Problem statement: Please retype only the lines below that run from the one containing "V104I/F106M with target" through the last line, both included, without altering a word.

Excerpted data:
——————————
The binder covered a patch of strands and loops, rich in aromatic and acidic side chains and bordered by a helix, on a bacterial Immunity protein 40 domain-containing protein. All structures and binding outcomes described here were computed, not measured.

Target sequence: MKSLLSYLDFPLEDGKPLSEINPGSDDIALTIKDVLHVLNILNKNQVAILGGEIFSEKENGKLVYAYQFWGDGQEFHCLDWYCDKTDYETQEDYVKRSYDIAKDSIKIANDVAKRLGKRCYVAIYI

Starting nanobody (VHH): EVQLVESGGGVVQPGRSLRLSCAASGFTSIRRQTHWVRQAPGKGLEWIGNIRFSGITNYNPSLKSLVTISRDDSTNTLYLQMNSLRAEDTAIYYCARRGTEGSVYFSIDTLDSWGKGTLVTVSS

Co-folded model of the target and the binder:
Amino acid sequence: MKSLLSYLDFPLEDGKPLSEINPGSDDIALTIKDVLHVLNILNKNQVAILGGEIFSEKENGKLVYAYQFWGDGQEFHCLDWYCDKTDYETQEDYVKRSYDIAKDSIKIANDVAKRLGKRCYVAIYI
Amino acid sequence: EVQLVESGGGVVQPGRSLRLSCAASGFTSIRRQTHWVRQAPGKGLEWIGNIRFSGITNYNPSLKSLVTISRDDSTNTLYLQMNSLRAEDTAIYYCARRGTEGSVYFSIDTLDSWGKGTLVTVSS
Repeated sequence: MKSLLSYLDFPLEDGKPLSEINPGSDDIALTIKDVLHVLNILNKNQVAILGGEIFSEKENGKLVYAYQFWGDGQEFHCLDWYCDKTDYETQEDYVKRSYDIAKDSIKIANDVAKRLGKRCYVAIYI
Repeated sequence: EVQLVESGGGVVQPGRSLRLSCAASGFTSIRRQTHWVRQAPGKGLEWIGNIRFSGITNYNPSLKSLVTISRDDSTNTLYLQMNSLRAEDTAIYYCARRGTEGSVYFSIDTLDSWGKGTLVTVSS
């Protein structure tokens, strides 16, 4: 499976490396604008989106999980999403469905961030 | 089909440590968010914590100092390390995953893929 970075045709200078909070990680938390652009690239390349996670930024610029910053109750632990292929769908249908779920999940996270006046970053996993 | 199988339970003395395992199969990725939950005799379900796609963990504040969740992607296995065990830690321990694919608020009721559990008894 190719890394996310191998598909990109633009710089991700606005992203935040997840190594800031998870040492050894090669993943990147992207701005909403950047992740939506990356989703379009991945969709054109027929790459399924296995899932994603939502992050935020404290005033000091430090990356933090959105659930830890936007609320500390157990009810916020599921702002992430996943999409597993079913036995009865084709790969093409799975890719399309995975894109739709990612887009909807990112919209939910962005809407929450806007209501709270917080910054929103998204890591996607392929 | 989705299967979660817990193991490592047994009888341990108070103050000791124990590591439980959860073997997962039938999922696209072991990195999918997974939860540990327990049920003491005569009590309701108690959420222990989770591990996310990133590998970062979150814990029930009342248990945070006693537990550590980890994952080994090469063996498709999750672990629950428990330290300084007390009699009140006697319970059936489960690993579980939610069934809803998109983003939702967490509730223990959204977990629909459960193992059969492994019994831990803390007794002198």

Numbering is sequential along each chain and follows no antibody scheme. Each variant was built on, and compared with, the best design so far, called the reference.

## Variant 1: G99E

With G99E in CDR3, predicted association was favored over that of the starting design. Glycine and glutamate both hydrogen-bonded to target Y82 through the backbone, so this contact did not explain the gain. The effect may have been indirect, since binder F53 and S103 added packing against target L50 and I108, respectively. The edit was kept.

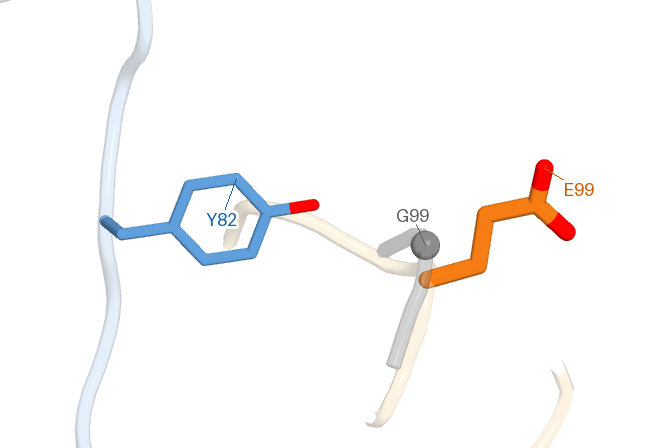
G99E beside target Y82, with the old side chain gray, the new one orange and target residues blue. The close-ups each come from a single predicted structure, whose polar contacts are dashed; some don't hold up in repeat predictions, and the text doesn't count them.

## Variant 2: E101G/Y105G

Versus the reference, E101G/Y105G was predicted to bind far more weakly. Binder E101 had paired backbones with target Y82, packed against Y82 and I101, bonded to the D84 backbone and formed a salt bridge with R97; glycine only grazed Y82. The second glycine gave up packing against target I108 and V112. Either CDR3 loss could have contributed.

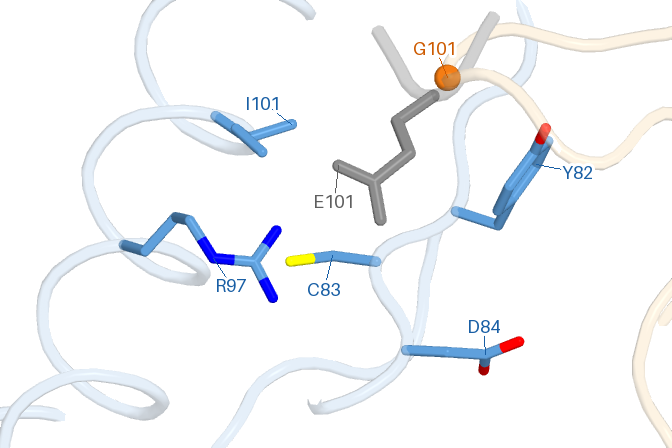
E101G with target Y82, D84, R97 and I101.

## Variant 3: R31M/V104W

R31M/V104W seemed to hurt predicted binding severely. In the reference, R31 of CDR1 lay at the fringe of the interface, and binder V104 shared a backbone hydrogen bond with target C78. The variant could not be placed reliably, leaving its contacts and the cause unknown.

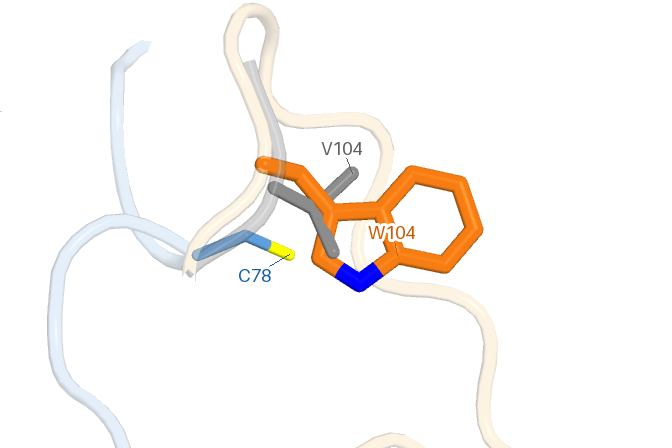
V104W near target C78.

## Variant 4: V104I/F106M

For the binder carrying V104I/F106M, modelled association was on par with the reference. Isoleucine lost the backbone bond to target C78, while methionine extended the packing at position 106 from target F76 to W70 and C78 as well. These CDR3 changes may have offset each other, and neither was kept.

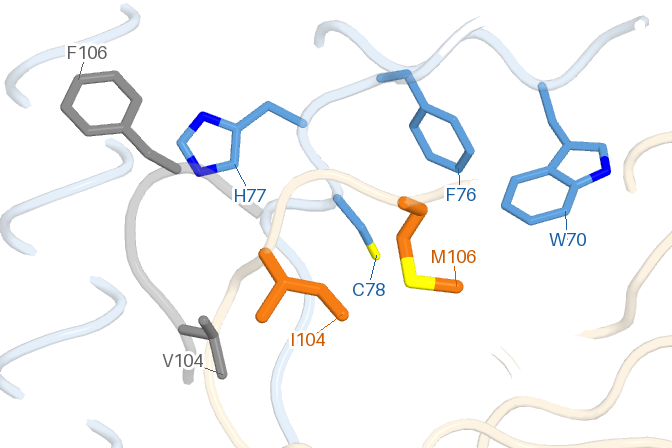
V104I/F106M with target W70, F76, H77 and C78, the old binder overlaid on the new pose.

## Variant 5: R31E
——————————
Result of the task:
V104I/F106M with target W70, F76, H77 and C78, the old binder overlaid on the new pose.

## Variant 5: R31E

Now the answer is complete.